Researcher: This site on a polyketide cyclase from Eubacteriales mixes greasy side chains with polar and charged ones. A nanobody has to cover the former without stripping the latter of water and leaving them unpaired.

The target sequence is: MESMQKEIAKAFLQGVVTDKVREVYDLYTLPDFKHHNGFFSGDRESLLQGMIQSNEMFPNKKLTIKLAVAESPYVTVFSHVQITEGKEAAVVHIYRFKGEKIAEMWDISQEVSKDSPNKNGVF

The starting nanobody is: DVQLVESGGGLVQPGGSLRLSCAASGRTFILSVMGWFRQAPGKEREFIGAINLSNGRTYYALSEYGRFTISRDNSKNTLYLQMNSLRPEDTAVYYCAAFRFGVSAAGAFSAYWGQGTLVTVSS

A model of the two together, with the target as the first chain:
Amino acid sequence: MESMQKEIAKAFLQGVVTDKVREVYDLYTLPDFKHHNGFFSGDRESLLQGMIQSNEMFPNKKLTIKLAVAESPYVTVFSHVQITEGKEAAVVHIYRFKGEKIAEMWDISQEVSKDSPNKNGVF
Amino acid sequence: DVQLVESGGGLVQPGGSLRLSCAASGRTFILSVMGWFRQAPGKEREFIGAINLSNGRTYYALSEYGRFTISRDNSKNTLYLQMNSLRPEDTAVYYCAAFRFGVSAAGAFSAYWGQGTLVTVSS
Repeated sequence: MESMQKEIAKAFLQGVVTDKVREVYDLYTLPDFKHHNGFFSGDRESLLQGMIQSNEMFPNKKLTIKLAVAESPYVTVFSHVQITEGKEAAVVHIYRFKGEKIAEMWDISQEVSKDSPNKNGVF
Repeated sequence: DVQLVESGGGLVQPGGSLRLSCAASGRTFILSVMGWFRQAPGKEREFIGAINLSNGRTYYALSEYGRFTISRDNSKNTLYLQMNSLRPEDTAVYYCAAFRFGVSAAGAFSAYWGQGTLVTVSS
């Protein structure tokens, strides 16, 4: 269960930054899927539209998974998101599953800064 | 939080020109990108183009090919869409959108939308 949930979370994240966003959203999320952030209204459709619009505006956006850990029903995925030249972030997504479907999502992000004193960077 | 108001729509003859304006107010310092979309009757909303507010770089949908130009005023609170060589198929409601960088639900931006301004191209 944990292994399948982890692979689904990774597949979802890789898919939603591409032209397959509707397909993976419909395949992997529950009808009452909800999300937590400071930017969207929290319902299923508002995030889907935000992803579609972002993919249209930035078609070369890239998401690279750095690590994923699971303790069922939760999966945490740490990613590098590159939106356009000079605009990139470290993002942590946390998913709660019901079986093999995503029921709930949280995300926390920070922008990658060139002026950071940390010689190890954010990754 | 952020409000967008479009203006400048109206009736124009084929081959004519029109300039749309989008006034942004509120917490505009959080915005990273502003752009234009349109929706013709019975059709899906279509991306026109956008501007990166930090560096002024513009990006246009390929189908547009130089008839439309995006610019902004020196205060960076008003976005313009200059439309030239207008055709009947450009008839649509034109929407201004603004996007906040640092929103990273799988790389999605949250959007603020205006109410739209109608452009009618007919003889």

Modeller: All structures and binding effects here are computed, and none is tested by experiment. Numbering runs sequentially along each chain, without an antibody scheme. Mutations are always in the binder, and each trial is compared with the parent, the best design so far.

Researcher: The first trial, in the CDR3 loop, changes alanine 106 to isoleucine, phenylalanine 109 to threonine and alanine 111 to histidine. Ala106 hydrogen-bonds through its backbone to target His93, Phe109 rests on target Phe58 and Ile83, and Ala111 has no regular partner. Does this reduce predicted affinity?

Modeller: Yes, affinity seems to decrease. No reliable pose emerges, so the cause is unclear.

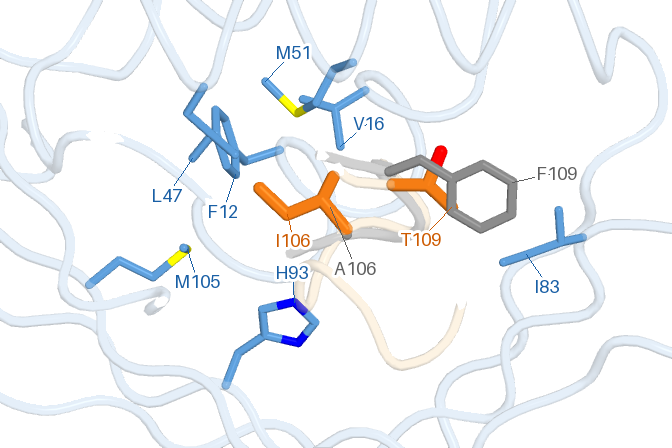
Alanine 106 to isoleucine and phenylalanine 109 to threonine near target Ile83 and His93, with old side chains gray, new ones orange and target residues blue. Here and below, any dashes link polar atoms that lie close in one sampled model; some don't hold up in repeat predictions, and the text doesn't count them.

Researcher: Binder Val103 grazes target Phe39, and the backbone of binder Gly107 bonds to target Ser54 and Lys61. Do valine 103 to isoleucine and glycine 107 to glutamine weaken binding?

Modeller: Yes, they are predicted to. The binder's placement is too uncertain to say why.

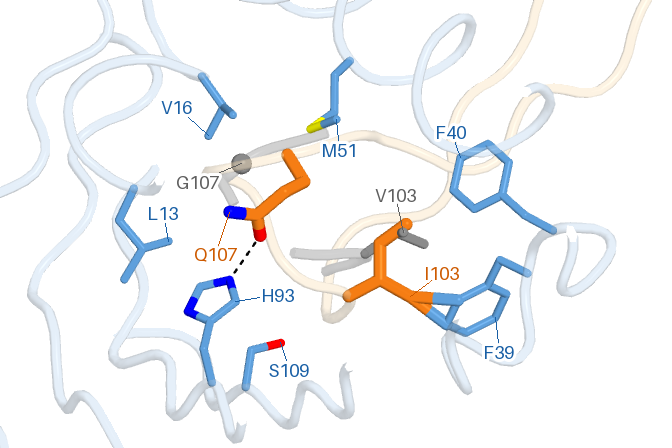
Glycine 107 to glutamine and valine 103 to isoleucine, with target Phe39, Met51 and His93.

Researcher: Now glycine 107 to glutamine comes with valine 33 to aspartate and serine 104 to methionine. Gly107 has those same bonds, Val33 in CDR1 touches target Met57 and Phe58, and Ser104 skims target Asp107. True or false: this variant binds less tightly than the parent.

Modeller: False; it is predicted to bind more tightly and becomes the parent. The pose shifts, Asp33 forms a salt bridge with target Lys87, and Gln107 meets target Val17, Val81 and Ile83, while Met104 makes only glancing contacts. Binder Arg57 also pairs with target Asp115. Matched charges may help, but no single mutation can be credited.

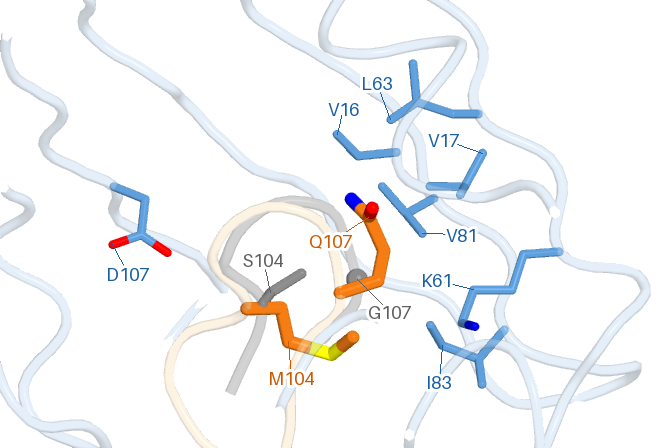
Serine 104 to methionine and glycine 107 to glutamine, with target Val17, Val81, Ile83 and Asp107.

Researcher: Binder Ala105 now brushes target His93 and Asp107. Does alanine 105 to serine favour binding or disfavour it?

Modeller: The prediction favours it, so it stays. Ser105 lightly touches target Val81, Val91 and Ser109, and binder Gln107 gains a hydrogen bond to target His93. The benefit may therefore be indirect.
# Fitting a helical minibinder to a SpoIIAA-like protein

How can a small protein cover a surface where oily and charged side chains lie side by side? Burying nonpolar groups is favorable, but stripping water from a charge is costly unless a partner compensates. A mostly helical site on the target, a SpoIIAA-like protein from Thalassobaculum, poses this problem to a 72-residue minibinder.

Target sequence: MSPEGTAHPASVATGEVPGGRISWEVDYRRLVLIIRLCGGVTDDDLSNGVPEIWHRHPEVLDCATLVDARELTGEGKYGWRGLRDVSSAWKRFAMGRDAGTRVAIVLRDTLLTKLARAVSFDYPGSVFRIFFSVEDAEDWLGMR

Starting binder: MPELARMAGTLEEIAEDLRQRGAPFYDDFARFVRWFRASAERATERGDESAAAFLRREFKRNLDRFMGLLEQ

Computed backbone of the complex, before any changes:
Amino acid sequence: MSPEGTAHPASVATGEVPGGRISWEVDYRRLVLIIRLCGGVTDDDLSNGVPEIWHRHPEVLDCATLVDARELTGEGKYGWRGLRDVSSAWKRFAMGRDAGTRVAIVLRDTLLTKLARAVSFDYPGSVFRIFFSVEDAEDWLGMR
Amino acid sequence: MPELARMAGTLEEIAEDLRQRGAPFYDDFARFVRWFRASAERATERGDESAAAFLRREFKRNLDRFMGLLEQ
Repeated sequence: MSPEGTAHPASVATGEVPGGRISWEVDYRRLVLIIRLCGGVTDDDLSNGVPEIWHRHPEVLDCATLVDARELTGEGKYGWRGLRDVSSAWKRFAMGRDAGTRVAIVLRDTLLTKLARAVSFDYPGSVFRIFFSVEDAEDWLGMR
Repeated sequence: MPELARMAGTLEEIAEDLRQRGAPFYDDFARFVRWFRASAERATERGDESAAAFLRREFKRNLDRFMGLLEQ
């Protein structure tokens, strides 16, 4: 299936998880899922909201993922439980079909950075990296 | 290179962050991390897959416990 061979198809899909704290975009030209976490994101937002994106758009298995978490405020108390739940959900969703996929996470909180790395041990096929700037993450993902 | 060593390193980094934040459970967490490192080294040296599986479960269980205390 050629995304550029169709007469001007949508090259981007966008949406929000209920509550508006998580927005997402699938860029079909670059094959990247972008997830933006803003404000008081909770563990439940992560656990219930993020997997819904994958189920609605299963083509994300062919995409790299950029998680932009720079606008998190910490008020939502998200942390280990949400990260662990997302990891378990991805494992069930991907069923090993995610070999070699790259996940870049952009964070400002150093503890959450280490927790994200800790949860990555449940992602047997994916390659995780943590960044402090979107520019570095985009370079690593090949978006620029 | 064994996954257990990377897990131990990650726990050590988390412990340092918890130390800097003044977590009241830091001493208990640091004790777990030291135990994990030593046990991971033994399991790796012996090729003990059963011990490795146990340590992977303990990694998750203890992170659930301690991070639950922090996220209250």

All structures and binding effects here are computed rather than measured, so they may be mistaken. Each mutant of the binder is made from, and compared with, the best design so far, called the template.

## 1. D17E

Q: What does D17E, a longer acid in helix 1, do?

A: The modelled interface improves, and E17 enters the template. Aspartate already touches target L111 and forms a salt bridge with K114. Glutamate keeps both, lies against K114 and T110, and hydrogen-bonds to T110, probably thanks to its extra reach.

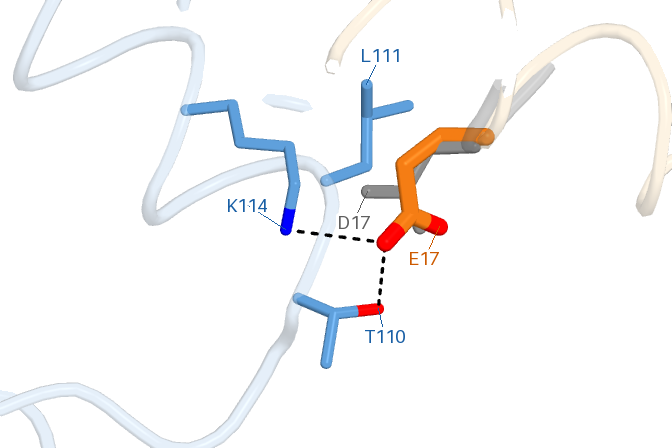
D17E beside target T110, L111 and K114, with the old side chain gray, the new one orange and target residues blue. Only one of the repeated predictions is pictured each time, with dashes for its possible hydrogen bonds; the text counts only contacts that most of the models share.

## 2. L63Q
******************************
Copy every line from the records above that contains the word "without".

Researcher: This site on a polyketide cyclase from Eubacteriales mixes greasy side chains with polar and charged ones. A nanobody has to cover the former without stripping the latter of water and leaving them unpaired.
Modeller: All structures and binding effects here are computed, and none is tested by experiment. Numbering runs sequentially along each chain, without an antibody scheme. Mutations are always in the binder, and each trial is compared with the parent, the best design so far.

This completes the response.